3、Preparation of N-CNF@MXene @MoS₂ Aerogel (NCMMA)

NCMMA was prepared by modifying MoS₂ on NCMA by atomic layer deposition (ALD).

FIG. 1. Schematic diagram of NCMMA preparation process (scale of 100 nm in TEM image).

Figure 2. SEM images of microscopic morphology of (a) NCA, (b) NCMA, and (c) NCMMA. (d) Energy Dispersive spectroscopy (EDS) and quantitative analysis of elements C, N, O, Ti, S and Mo in NCA, (e) NCMA, and (f) NCMMA. (g) TEM images of microscopic morphology of NCMA and (h) NCMMA. (i) N-CNF@MXene @MoS₂ nanofiber schematic diagram.

Figure 3. Electromagnetic parameters and microwave absorption performance of the NCMMA series.

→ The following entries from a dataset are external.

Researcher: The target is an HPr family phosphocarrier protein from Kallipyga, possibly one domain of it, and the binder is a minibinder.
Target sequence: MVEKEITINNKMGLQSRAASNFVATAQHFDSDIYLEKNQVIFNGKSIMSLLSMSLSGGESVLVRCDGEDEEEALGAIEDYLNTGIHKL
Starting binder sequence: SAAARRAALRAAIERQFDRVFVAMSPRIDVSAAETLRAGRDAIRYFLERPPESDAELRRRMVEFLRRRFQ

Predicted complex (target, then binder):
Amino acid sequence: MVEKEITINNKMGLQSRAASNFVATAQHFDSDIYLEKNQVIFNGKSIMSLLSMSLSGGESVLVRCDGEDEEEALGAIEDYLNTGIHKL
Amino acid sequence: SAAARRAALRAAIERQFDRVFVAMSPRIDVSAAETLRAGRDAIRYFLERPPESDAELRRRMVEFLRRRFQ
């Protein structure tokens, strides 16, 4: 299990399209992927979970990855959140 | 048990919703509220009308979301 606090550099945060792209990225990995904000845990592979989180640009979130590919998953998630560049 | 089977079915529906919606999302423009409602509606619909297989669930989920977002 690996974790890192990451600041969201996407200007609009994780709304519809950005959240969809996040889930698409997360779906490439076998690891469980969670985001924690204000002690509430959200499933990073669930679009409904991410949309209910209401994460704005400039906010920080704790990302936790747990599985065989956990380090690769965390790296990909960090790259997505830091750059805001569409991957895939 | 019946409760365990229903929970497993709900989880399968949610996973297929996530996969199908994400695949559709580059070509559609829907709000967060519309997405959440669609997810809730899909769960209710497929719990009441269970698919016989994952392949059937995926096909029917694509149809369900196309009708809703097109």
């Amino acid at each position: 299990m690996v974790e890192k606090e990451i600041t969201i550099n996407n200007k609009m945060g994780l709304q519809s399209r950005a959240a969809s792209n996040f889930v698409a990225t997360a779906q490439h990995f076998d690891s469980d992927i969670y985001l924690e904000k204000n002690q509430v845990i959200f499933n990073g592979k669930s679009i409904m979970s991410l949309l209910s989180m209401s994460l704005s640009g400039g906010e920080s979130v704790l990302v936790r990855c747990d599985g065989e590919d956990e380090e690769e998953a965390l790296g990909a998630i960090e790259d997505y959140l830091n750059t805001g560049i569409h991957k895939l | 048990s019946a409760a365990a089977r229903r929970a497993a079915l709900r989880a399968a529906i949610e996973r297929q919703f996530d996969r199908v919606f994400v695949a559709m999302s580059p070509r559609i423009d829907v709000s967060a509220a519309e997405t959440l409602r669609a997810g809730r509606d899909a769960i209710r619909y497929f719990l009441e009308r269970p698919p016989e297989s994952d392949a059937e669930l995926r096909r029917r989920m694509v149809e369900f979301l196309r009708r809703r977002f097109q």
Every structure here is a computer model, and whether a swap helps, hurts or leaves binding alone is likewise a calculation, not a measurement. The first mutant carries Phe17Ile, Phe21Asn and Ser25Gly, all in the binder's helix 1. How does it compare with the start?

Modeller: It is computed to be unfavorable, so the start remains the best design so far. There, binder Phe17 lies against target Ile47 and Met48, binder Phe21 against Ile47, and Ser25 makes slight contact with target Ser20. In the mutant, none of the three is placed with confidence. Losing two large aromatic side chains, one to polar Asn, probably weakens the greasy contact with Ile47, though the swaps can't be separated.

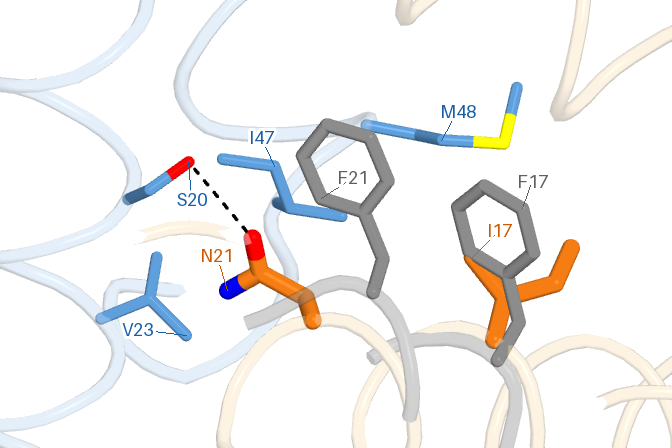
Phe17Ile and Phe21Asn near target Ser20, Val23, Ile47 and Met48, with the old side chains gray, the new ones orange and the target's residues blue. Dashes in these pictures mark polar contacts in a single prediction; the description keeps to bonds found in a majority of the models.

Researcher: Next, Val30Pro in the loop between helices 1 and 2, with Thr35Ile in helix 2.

Figure 4. Mechanism of action of NCMMA absorbent.

Summarize：

In this study, two-dimensional MXene nanosheets were embedded in N-CNF by an electrospinning, freeze-drying, anneal-atomic layer deposition (ALD) process. In this method, MXene is distributed in a microscopic island chain in the absorber, and the overall distribution is uniform, which alleviates the stacking problem of MXene nanosheets, and forms a three-dimensional conductive network with rich heterogeneous interfaces.
N-CNF@MXene aerogel (NCMA) was modified in situ by atomic layer deposition (ALD) to obtain N-CNF@MXene @MoS₂ aerogel (NCMMA). This method preserves the porous structure of aerogel while constructing core-sheath nanofibers and multistage heterogeneous interfaces, improves impedance matching and significantly improves microwave absorption performance. As a result, the NCMMA absorber has a minimum reflection loss (RLmin) of -78.32 dB (3.49 mm thickness) at 9.49 GHz. At a matching thickness of only 2.5 mm, the maximum effective absorption bandwidth (EABmax) is 7.58 GHz. The new strategy for designing and preparing highly efficient microwave absorbing materials proposed in this study can provide reference for developing lightweight stealth coatings in the future.